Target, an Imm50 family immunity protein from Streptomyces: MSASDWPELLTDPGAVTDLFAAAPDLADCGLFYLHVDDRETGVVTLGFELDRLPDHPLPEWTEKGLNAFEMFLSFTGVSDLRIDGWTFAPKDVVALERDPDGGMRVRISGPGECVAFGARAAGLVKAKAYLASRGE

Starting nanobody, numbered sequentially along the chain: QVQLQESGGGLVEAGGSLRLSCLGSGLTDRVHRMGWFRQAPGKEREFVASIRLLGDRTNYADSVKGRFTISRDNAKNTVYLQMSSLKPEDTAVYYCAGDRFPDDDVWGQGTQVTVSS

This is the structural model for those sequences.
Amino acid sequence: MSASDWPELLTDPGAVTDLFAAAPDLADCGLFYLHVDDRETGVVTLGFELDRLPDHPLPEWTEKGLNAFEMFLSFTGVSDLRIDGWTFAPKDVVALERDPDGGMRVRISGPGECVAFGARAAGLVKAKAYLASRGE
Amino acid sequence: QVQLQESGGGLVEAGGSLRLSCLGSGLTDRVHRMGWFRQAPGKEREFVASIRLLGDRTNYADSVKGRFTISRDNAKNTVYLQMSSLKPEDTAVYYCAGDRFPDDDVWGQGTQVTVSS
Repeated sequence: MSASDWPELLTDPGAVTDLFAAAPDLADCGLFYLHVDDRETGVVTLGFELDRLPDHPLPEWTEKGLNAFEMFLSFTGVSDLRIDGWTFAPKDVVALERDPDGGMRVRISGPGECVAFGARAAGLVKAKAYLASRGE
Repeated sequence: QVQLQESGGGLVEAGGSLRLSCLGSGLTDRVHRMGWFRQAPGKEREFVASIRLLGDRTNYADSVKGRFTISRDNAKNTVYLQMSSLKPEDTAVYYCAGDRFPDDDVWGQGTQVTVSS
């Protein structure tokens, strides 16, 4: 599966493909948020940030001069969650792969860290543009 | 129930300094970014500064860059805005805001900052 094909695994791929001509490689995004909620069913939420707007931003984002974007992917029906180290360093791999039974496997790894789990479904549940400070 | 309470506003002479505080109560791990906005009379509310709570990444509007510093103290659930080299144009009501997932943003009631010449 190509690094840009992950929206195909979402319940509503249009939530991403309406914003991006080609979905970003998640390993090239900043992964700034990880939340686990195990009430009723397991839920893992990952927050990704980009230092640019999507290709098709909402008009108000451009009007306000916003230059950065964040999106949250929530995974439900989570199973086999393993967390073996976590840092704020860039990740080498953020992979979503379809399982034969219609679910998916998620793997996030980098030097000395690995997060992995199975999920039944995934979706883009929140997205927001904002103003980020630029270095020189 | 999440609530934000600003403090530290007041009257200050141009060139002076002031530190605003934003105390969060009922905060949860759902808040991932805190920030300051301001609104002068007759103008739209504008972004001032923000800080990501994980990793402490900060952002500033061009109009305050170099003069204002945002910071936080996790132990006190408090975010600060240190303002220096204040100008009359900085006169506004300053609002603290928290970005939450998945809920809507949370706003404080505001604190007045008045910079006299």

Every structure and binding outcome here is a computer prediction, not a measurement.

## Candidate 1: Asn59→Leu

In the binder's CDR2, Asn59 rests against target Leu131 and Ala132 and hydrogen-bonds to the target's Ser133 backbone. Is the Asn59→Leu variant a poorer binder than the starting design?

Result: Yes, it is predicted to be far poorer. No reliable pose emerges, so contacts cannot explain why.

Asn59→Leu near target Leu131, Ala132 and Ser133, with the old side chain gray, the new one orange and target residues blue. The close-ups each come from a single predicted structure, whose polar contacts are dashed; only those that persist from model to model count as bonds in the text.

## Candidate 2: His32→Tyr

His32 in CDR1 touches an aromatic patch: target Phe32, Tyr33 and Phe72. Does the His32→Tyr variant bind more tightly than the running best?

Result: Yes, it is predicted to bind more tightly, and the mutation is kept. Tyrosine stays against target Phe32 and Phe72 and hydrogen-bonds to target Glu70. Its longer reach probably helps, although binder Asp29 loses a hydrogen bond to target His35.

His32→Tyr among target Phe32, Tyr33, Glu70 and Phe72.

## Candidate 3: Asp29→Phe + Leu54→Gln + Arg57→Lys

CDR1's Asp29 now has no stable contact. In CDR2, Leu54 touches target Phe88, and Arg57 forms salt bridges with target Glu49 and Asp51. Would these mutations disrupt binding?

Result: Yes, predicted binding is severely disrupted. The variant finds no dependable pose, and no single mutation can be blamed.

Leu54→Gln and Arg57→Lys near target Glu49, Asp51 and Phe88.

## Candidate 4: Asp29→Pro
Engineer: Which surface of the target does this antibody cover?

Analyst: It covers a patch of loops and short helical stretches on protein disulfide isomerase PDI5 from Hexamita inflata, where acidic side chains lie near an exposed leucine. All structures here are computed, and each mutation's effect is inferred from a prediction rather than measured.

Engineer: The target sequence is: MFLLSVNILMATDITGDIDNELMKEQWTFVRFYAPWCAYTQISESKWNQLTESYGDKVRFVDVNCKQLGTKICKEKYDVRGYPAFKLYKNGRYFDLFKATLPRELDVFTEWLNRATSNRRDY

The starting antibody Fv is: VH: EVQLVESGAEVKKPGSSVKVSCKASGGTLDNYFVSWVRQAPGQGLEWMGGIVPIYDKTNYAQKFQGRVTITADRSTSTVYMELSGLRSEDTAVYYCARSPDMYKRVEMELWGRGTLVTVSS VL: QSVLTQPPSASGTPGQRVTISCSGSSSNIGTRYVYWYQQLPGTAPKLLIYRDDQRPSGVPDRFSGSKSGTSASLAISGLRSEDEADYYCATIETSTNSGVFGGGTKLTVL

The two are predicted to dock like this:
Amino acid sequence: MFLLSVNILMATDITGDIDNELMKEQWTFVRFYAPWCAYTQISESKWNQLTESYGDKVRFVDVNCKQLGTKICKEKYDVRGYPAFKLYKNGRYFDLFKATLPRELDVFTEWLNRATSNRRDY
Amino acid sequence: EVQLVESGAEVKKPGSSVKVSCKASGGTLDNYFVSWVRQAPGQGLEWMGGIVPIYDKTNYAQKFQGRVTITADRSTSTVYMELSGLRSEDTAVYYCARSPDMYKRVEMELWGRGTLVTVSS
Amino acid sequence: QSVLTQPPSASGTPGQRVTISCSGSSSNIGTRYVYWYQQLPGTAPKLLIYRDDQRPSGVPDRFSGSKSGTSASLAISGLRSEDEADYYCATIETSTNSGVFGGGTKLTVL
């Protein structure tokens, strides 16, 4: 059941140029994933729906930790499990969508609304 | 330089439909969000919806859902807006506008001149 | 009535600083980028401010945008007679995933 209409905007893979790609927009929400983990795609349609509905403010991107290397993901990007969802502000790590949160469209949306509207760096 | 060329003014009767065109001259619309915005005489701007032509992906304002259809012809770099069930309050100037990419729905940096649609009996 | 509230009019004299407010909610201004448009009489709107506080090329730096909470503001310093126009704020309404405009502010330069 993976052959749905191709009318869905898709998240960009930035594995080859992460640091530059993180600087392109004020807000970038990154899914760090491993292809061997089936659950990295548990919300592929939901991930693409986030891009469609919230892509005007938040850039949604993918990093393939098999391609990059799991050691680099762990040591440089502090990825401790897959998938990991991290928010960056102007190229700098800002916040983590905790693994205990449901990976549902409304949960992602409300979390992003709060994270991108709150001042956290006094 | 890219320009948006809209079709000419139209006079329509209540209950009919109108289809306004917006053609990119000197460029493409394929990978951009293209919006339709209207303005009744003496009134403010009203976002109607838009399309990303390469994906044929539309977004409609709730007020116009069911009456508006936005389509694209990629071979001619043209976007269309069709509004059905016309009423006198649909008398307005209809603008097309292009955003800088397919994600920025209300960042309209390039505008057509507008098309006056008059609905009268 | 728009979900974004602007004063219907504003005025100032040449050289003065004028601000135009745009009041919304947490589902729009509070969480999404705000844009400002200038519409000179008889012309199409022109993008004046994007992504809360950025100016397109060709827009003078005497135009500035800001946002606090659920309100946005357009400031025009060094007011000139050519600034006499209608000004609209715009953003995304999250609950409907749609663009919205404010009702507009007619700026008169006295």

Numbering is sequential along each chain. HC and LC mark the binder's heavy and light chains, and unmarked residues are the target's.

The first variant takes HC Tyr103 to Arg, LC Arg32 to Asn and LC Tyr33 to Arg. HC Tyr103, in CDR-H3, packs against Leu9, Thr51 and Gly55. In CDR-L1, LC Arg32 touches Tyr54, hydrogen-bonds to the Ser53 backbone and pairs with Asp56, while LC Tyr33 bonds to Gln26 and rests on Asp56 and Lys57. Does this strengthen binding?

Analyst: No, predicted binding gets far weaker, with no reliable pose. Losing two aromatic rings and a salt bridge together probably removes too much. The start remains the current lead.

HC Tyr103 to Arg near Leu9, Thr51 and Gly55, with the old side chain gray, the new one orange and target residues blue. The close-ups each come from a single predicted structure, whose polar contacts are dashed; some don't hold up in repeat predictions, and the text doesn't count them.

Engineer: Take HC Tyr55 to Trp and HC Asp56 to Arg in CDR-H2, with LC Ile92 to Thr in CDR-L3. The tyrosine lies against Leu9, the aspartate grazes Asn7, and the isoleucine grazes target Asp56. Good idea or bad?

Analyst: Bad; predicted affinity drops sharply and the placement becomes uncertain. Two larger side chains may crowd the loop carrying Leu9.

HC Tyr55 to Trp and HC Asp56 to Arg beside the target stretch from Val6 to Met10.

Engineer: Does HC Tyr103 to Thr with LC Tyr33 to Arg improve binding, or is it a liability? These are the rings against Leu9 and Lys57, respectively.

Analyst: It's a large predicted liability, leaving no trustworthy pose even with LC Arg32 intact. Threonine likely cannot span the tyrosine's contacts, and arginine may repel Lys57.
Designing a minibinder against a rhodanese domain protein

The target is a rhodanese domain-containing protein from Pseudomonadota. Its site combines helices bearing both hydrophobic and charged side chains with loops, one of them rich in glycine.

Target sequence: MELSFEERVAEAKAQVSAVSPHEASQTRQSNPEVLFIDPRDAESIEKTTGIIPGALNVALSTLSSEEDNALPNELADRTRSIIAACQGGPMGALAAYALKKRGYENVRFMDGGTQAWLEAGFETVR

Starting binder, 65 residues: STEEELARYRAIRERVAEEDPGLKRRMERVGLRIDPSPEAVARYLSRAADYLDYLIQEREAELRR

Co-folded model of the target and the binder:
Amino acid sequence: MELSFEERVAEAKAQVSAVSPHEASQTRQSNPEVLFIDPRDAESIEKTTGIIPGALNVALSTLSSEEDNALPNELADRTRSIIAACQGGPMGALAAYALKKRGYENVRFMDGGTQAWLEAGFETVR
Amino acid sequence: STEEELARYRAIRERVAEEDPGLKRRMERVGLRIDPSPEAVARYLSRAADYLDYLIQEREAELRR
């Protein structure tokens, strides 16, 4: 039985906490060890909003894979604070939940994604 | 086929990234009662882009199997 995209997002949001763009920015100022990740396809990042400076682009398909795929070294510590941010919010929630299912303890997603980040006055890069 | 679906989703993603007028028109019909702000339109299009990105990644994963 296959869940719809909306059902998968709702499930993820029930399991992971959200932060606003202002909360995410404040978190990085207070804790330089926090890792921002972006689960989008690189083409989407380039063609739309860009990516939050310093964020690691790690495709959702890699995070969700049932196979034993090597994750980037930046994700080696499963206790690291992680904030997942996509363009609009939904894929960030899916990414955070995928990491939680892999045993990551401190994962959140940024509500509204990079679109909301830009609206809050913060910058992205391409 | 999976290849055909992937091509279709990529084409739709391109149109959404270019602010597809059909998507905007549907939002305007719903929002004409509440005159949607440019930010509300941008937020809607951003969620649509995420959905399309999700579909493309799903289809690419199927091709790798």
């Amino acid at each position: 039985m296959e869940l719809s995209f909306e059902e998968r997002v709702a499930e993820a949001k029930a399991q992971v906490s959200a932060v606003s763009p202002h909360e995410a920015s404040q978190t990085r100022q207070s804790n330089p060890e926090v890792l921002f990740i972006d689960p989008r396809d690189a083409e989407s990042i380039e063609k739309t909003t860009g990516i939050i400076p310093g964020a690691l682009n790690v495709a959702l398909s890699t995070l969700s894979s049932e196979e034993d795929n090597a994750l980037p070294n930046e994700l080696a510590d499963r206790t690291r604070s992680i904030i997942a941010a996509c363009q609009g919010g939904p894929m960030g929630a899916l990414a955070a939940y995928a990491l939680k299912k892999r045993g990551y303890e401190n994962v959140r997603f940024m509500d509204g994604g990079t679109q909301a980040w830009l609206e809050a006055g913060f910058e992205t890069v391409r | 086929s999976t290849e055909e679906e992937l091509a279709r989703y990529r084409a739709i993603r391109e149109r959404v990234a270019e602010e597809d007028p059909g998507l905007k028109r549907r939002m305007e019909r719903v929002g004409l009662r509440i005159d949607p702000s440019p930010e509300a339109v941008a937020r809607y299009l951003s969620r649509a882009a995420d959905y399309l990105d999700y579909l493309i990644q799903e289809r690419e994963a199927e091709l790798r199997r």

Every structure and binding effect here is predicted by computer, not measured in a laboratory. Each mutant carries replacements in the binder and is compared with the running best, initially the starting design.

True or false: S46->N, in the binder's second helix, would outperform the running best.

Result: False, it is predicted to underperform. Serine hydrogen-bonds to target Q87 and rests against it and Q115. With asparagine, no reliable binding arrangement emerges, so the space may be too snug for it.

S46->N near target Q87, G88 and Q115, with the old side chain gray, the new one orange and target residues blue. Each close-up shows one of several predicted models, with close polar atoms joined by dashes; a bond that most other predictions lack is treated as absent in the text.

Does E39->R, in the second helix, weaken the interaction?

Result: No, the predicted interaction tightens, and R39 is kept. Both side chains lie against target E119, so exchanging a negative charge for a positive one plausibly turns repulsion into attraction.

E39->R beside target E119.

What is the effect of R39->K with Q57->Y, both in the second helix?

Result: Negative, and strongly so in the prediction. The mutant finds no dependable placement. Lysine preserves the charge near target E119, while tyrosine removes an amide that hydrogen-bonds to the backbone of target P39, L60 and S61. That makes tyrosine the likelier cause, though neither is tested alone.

Exercise aim:
Reproduce word for word the material above, beginning with the line that contains "## Candidate 3: Asp29→Phe" and ending with the line that contains "Analyst: It covers".

Solved problem:
## Candidate 3: Asp29→Phe + Leu54→Gln + Arg57→Lys

CDR1's Asp29 now has no stable contact. In CDR2, Leu54 touches target Phe88, and Arg57 forms salt bridges with target Glu49 and Asp51. Would these mutations disrupt binding?

Result: Yes, predicted binding is severely disrupted. The variant finds no dependable pose, and no single mutation can be blamed.

Leu54→Gln and Arg57→Lys near target Glu49, Asp51 and Phe88.

## Candidate 4: Asp29→Pro
Engineer: Which surface of the target does this antibody cover?

Analyst: It covers a patch of loops and short helical stretches on protein disulfide isomerase PDI5 from Hexamita inflata, where acidic side chains lie near an exposed leucine. All structures here are computed, and each mutation's effect is inferred from a prediction rather than measured.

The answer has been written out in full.